26 Jun / The House Girl by Tara Conklin
Give me a story with two narratives interwoven through nonlinear timelines and, usually, I’ll be one committed reader. The House Girl opens in 1852 rural Virginia with a teenage slave girl named Josephine, then fast forwards in the next chapter to Lina, an ambitious attorney in 2004 New York City. Josephine, the primary caretaker to her dying mistress, plots her escape. Lina, 150 years later, searches for a perfect plaintiff to represent a would-be landmark case seeking substantial reparations for descendants of American slaves. To decipher the (non-familial – nope, not that easy!) relationship between the two disparate characters requires almost 400 pages (or, if you go audible, nearly 15 hours) through a labyrinth of well-guarded secrets, lost identities, and unjust history.
Sounds promising, right? Alas, the dual stories often felt like dueling narratives, wavering between high-brow social treatise and soap opera-like antics (including even a dead mother who comes back to life!).

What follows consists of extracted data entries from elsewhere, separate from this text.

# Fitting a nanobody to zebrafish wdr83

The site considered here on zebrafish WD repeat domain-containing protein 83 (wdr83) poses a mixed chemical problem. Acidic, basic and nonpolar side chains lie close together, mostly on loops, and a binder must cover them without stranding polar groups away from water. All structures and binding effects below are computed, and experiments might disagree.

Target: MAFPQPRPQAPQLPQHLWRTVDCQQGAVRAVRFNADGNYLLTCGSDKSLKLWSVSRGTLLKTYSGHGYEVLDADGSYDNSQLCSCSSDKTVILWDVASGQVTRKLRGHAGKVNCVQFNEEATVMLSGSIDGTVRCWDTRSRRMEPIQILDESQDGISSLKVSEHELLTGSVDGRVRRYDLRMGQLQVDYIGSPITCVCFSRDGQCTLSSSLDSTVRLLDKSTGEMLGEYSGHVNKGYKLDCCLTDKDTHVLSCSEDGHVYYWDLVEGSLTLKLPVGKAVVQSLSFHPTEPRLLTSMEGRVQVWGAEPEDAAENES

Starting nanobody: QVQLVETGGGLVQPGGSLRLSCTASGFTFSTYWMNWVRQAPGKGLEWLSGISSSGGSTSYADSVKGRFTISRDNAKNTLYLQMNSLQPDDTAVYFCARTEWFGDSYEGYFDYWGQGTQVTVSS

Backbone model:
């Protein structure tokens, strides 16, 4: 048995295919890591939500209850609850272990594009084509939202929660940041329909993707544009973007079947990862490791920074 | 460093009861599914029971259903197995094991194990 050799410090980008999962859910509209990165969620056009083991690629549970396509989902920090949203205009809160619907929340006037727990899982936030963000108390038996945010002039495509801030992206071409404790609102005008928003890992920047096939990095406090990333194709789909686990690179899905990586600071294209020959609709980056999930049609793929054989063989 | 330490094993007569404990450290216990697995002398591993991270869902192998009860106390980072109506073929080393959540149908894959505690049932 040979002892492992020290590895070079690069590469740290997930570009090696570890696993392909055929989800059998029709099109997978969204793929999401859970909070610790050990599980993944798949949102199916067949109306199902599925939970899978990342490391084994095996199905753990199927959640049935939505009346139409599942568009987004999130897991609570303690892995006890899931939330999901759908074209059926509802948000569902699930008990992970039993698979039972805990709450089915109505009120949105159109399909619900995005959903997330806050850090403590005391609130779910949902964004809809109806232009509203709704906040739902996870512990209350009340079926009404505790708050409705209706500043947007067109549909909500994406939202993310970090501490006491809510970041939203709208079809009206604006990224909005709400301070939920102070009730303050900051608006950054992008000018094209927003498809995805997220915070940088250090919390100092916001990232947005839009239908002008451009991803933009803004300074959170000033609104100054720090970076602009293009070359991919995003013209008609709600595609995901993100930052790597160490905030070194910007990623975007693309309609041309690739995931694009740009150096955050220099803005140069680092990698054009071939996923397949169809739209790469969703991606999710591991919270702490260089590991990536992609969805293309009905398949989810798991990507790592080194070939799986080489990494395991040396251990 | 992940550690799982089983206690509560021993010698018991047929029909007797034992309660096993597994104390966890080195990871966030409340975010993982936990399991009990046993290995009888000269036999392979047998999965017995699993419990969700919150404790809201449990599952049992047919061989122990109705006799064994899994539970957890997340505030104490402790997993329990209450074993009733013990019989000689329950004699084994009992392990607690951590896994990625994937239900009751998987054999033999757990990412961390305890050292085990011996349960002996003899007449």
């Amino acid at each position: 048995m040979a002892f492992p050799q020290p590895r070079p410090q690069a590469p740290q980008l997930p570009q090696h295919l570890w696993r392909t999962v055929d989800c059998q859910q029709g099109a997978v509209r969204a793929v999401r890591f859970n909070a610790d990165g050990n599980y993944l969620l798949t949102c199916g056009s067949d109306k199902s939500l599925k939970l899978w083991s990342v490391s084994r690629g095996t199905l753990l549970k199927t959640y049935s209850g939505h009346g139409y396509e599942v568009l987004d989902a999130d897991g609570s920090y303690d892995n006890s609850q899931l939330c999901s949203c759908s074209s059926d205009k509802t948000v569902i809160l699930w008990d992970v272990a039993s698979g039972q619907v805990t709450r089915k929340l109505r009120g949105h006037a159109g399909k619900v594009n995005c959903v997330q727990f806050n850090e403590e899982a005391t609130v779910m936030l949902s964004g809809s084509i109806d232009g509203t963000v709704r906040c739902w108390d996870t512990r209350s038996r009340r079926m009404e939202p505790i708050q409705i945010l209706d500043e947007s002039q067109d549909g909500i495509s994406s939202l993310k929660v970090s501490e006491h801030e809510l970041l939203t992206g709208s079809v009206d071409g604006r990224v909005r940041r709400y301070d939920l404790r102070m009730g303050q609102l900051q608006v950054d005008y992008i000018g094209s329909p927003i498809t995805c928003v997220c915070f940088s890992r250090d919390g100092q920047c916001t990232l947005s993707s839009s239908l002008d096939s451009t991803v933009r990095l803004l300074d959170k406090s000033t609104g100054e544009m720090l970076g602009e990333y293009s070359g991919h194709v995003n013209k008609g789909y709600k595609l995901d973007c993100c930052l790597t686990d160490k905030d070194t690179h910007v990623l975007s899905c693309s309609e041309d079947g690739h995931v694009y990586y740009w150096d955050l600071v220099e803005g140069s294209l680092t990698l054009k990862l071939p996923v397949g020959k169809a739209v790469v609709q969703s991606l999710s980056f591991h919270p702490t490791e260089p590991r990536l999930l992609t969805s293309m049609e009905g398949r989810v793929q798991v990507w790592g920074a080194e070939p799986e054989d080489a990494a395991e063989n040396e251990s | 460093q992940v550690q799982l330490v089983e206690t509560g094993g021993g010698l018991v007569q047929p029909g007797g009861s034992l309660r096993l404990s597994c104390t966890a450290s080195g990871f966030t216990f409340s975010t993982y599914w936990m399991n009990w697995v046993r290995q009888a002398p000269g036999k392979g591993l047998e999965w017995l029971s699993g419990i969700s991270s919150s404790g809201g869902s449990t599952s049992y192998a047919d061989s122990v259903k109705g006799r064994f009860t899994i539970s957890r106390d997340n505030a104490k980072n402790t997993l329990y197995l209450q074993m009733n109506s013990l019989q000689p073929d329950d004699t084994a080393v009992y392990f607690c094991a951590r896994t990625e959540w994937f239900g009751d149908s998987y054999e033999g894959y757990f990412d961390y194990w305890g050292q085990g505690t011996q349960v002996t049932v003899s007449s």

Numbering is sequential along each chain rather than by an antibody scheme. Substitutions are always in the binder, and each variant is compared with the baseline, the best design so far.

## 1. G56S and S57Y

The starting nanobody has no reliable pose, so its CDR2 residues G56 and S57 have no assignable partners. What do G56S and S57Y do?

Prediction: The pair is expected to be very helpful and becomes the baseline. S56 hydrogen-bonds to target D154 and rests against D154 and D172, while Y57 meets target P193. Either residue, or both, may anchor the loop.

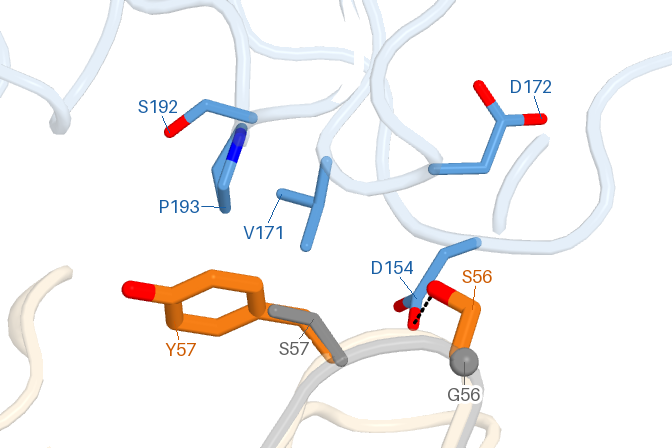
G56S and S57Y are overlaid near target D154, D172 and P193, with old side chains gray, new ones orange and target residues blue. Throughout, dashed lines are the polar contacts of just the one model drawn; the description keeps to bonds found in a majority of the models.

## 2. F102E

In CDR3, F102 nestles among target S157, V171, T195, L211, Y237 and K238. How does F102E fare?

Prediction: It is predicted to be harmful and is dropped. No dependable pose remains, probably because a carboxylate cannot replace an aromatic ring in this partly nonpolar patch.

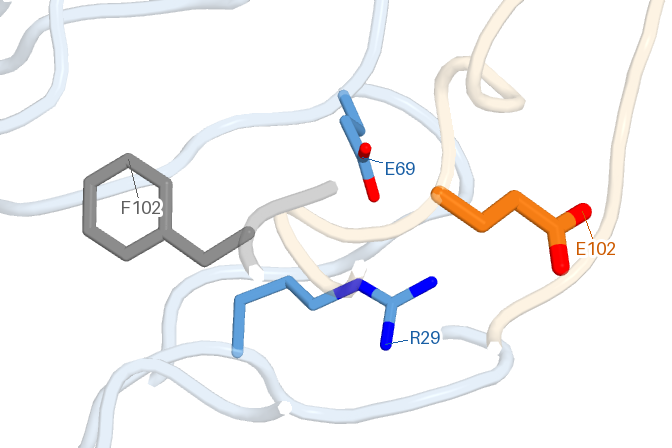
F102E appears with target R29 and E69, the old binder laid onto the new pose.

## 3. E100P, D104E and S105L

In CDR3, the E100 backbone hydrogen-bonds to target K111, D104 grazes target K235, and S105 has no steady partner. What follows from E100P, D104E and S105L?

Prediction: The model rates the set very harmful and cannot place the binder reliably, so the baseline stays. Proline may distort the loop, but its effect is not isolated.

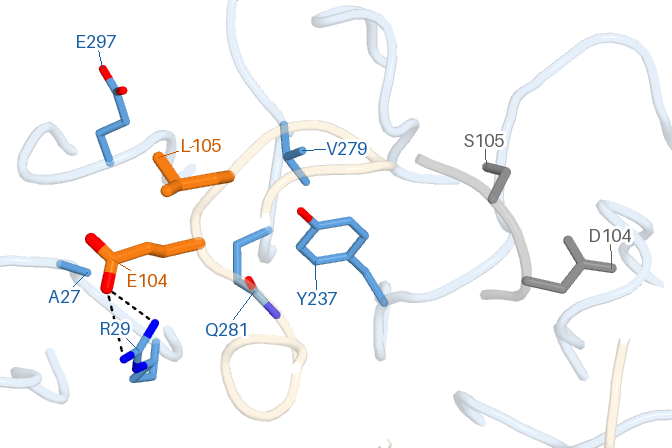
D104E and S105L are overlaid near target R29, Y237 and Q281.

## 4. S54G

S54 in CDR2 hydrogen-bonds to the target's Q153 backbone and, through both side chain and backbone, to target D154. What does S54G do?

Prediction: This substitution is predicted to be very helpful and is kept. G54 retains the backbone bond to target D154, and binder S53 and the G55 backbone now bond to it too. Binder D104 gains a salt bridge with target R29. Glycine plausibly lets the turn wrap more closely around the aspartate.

Curiosity kept me reading, yes … but finishing got me thinking …
Split narratives aside, here’s my pressing dilemma: Because I chose to listen to Bahni Turpin whose narration is distinctly African American, I (wrongfully) assumed Lina was African American. In Google-ing author Tara Conklin’s website to link here, I found an NPR interview that questions Conklin about “… whether she worried about writing a novel about slavery with mostly white characters,” which caused substantial surprise. That Conklin herself is seemingly white (based on her author photo), that “‘You’re not black enough'” is a pivotal line in the novel, that realizing only after reading a book about slavery that it has a single African American main character … well, I confess that context cannot be ignored.
The act of claiming someone else’s story – represented here by canvases of haunting portraits, both historical (Josephine’s) and contemporary (Lina’s father’s paintings of her absent mother) – looms large throughout these pages. How disturbingly ironic that the novel itself seems to echo that sense of appropriation: The House Girl is essentially a white author’s story of an African American slave girl told mostly through white characters. The novel’s details quickly pale as I find I myself challenged (again) to ponder – in our supposedly post-racial 21st-century society, just how much do historic ‘black’ and ‘white’ labels matter … literally?